The task: Check each line of the material below for "contacts" and copy those where it appears.
START Information
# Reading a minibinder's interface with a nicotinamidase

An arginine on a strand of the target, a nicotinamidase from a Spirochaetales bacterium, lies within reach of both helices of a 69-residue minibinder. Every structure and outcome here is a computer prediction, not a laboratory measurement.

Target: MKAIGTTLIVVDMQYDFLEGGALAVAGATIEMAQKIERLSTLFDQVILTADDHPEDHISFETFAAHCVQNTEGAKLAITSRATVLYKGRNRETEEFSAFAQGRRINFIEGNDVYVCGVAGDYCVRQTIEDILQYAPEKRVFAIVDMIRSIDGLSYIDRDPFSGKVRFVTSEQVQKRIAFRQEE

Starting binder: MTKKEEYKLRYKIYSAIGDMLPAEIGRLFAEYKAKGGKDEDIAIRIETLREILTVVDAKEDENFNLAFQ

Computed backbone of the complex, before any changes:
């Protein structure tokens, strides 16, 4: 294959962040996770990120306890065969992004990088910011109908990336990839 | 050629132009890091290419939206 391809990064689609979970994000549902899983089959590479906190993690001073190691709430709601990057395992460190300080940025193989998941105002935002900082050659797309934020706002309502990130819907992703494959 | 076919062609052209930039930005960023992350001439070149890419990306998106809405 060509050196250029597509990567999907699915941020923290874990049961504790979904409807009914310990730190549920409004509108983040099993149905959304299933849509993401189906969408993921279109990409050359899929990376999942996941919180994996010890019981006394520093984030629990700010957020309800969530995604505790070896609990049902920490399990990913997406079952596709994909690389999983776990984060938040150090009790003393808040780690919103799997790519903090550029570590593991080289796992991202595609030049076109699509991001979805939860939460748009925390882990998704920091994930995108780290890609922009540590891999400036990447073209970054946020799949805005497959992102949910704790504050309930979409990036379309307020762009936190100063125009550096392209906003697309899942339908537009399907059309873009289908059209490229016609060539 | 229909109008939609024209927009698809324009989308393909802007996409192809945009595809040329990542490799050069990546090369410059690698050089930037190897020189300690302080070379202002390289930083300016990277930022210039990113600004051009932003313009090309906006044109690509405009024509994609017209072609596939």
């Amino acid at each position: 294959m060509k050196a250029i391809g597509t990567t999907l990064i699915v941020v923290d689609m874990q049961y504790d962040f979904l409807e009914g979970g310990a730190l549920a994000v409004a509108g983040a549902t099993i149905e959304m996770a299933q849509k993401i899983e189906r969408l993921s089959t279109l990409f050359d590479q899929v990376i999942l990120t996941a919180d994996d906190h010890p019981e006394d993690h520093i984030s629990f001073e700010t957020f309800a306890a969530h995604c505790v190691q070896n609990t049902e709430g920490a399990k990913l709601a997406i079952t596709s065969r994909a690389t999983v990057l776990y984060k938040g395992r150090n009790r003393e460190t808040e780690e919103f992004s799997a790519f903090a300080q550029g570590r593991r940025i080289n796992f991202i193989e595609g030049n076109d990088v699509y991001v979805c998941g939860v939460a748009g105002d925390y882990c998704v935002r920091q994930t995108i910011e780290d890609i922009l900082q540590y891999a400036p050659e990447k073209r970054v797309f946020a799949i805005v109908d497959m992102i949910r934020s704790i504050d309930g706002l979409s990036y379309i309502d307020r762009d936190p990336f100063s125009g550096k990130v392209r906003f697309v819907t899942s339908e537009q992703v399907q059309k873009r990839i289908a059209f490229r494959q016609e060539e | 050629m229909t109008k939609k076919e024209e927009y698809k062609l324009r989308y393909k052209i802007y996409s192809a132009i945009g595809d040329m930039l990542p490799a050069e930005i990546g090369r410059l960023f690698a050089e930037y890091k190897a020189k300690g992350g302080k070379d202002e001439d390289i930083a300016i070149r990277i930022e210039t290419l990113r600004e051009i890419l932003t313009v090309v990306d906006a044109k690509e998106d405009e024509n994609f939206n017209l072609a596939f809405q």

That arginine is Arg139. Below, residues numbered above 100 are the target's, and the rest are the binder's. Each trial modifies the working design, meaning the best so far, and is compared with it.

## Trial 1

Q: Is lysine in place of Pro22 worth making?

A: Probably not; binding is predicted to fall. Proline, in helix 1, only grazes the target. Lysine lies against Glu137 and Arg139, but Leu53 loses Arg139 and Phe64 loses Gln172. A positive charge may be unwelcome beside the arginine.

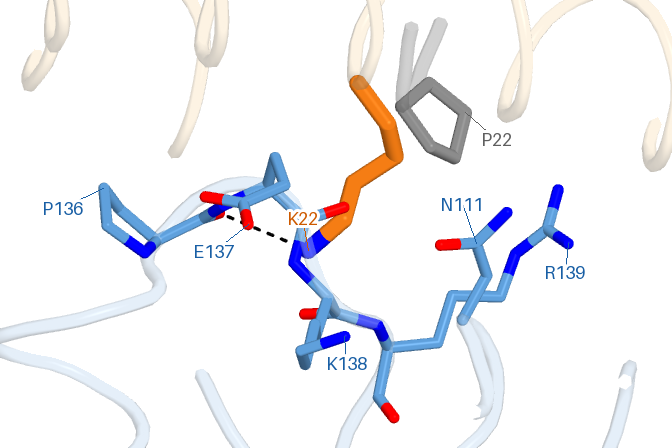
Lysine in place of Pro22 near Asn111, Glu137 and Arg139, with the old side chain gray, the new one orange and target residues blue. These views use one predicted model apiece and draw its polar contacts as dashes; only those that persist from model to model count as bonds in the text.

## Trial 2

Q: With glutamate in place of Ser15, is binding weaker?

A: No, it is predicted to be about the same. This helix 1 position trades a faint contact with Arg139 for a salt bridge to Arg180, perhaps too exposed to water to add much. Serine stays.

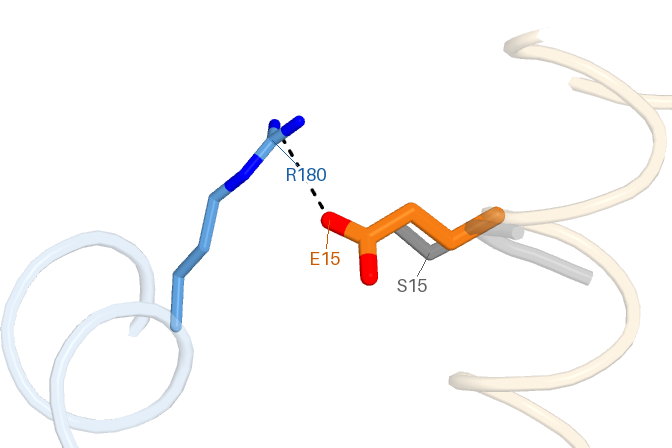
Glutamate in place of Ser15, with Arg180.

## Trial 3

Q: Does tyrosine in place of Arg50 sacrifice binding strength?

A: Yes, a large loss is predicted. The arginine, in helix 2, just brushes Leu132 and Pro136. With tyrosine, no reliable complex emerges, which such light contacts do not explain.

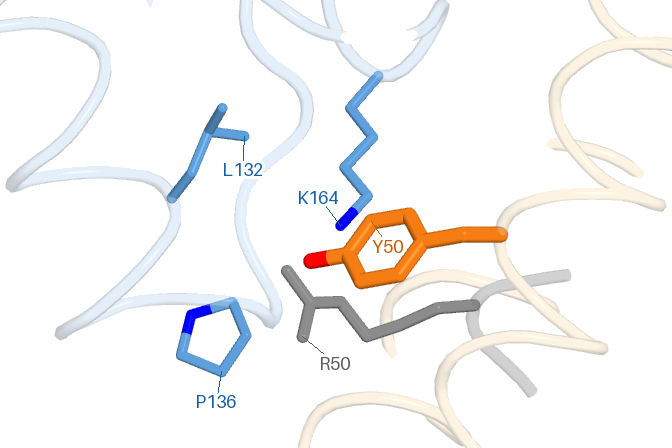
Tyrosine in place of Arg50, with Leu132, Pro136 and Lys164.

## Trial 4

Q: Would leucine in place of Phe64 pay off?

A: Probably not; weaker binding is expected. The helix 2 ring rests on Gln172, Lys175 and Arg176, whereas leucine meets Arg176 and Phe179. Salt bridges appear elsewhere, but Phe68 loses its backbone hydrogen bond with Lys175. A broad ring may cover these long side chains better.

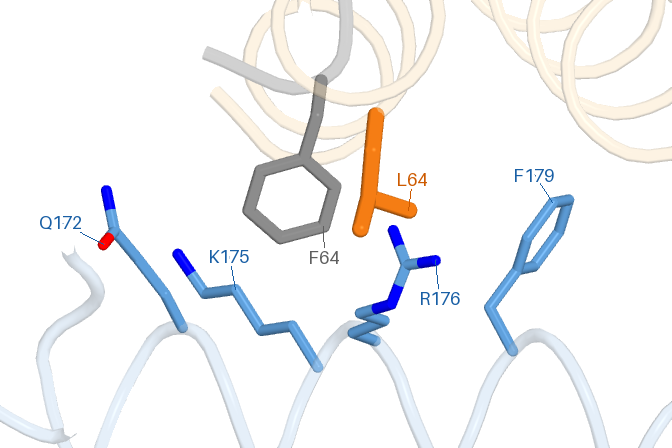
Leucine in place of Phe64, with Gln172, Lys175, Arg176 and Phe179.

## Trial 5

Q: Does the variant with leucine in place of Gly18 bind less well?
END Information
Task solution:
Lysine in place of Pro22 near Asn111, Glu137 and Arg139, with the old side chain gray, the new one orange and target residues blue. These views use one predicted model apiece and draw its polar contacts as dashes; only those that persist from model to model count as bonds in the text.
A: Yes, a large loss is predicted. The arginine, in helix 2, just brushes Leu132 and Pro136. With tyrosine, no reliable complex emerges, which such light contacts do not explain.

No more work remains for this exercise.